__Task details__
Wherever the string "lysine" turns up in the data, copy the whole line.

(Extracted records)
◇ ◇ ◇ ◇ ◇ ◇ ◇

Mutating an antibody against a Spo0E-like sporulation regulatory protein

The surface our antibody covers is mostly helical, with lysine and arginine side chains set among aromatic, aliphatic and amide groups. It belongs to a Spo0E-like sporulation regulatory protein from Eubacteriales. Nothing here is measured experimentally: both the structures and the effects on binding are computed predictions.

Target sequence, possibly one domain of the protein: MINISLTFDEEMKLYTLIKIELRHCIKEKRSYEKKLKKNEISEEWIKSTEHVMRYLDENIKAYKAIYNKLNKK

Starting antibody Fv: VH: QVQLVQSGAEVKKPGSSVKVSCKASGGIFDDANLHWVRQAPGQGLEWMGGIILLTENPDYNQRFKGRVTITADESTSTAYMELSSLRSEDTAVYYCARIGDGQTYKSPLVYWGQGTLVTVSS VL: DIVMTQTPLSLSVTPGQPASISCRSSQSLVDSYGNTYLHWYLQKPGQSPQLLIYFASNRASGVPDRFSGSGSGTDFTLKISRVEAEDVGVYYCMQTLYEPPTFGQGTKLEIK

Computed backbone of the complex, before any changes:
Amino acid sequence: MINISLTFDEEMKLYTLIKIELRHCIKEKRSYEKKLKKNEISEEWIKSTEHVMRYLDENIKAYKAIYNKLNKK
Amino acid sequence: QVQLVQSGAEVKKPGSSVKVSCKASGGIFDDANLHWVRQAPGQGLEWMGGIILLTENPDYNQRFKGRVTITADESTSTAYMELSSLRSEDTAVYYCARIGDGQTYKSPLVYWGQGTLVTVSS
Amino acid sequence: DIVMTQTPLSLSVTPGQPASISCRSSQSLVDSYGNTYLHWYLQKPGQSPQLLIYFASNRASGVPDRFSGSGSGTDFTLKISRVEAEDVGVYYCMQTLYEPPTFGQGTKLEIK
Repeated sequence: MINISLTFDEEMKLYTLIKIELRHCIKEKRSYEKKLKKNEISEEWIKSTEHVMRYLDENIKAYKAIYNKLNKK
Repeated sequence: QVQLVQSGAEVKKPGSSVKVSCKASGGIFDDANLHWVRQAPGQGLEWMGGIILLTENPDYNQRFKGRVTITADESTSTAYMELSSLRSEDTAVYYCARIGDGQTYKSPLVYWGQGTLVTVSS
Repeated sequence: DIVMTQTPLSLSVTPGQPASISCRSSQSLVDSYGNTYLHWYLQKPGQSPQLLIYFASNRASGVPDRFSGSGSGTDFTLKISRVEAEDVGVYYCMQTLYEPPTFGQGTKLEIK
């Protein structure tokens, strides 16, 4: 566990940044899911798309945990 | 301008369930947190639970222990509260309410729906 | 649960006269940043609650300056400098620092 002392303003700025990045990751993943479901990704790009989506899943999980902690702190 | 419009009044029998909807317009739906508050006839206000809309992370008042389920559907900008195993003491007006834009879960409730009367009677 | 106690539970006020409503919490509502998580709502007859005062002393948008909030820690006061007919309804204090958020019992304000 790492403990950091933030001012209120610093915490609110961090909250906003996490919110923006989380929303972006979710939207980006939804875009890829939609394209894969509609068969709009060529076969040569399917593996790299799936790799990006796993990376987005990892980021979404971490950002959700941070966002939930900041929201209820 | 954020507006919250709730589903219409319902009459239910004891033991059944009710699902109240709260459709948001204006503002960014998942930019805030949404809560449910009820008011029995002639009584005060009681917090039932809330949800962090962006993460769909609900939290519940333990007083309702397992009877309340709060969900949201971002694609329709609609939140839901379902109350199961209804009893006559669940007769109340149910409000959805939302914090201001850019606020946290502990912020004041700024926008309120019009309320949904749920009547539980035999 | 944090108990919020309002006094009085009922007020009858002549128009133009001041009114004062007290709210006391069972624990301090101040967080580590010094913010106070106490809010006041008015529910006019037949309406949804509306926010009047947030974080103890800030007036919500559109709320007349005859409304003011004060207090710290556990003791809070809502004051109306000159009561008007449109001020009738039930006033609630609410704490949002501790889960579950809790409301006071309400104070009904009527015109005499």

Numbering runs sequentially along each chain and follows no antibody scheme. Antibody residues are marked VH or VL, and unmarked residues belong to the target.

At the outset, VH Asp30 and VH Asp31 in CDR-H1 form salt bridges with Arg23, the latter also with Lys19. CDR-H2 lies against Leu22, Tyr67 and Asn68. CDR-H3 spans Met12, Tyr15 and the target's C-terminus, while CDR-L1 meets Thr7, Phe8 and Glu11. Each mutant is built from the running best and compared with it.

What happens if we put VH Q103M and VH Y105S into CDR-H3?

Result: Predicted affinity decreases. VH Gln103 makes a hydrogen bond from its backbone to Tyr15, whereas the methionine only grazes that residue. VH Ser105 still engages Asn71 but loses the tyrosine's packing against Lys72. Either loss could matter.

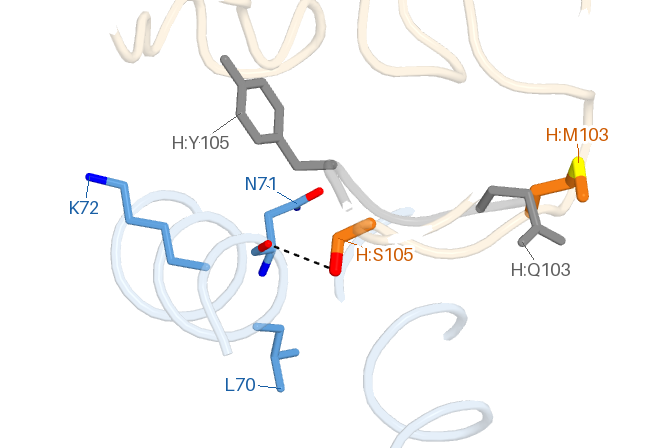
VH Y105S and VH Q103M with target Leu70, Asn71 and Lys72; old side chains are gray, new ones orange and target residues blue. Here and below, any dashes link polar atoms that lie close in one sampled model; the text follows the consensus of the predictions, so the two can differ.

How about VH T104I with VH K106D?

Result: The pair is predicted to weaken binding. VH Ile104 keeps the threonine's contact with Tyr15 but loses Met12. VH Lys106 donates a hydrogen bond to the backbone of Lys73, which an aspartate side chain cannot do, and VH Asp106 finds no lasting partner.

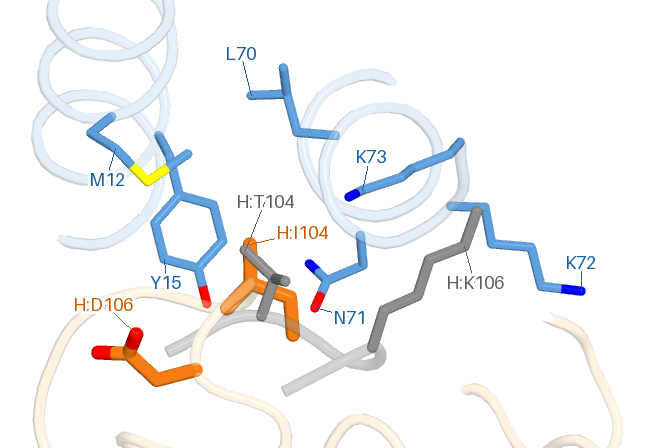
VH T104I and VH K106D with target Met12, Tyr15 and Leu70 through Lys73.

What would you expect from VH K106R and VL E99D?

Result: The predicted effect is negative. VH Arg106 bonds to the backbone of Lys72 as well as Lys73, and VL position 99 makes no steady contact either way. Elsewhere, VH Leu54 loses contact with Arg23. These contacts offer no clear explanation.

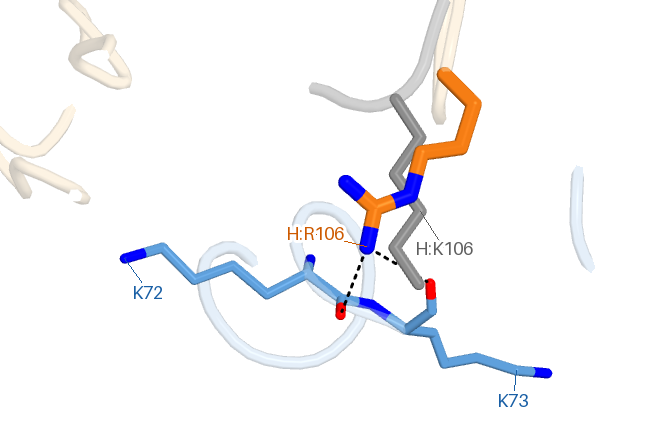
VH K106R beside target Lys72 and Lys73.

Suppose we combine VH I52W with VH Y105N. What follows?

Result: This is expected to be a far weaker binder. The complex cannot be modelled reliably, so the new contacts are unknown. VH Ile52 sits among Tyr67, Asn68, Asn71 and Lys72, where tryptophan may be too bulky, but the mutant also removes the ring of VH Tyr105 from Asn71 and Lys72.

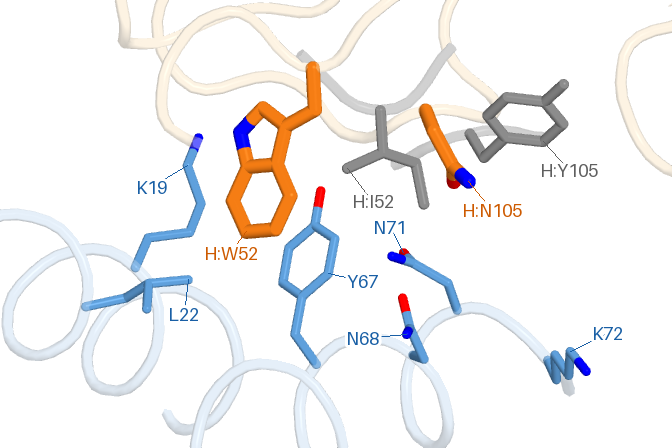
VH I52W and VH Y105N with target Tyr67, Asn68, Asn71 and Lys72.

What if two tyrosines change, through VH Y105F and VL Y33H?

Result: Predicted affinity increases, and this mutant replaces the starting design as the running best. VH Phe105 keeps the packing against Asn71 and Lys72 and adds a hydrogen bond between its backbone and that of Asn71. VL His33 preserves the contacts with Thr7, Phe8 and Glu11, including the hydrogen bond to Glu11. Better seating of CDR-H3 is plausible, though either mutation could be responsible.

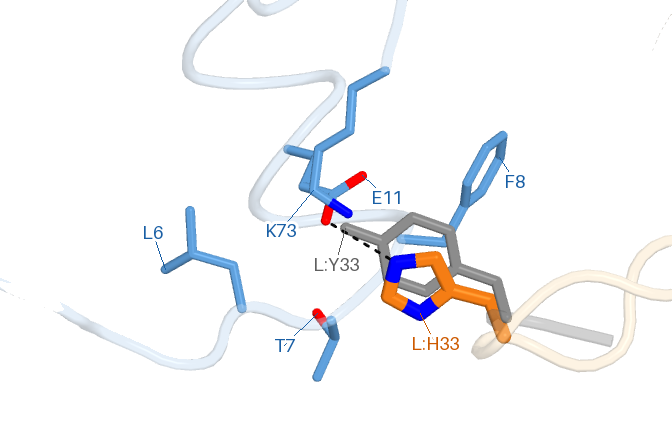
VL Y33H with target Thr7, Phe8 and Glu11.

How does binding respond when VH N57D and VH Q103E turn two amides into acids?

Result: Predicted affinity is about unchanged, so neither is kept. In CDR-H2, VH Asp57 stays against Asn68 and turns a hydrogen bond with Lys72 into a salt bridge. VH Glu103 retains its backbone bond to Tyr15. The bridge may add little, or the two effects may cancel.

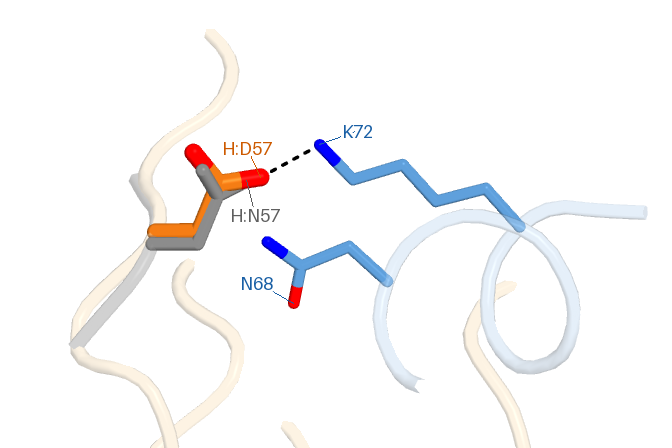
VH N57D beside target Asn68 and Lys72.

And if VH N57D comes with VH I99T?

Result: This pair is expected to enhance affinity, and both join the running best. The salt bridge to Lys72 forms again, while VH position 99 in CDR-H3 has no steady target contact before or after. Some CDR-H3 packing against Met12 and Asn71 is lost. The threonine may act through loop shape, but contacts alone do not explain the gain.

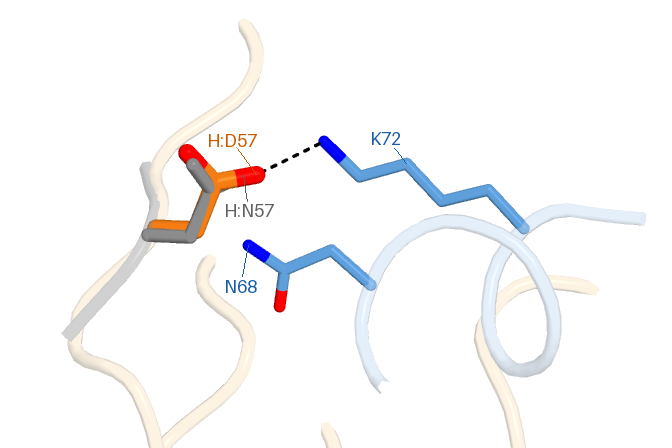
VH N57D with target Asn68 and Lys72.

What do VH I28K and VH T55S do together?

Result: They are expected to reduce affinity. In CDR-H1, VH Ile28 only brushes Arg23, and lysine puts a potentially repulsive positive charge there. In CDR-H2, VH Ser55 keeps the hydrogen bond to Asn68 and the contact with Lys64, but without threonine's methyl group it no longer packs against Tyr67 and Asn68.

◇ ◇ ◇ ◇ ◇ ◇ ◇

__Answer to this exercise__
The surface our antibody covers is mostly helical, with lysine and arginine side chains set among aromatic, aliphatic and amide groups. It belongs to a Spo0E-like sporulation regulatory protein from Eubacteriales. Nothing here is measured experimentally: both the structures and the effects on binding are computed predictions.
Result: They are expected to reduce affinity. In CDR-H1, VH Ile28 only brushes Arg23, and lysine puts a potentially repulsive positive charge there. In CDR-H2, VH Ser55 keeps the hydrogen bond to Asn68 and the contact with Lys64, but without threonine's methyl group it no longer packs against Tyr67 and Asn68.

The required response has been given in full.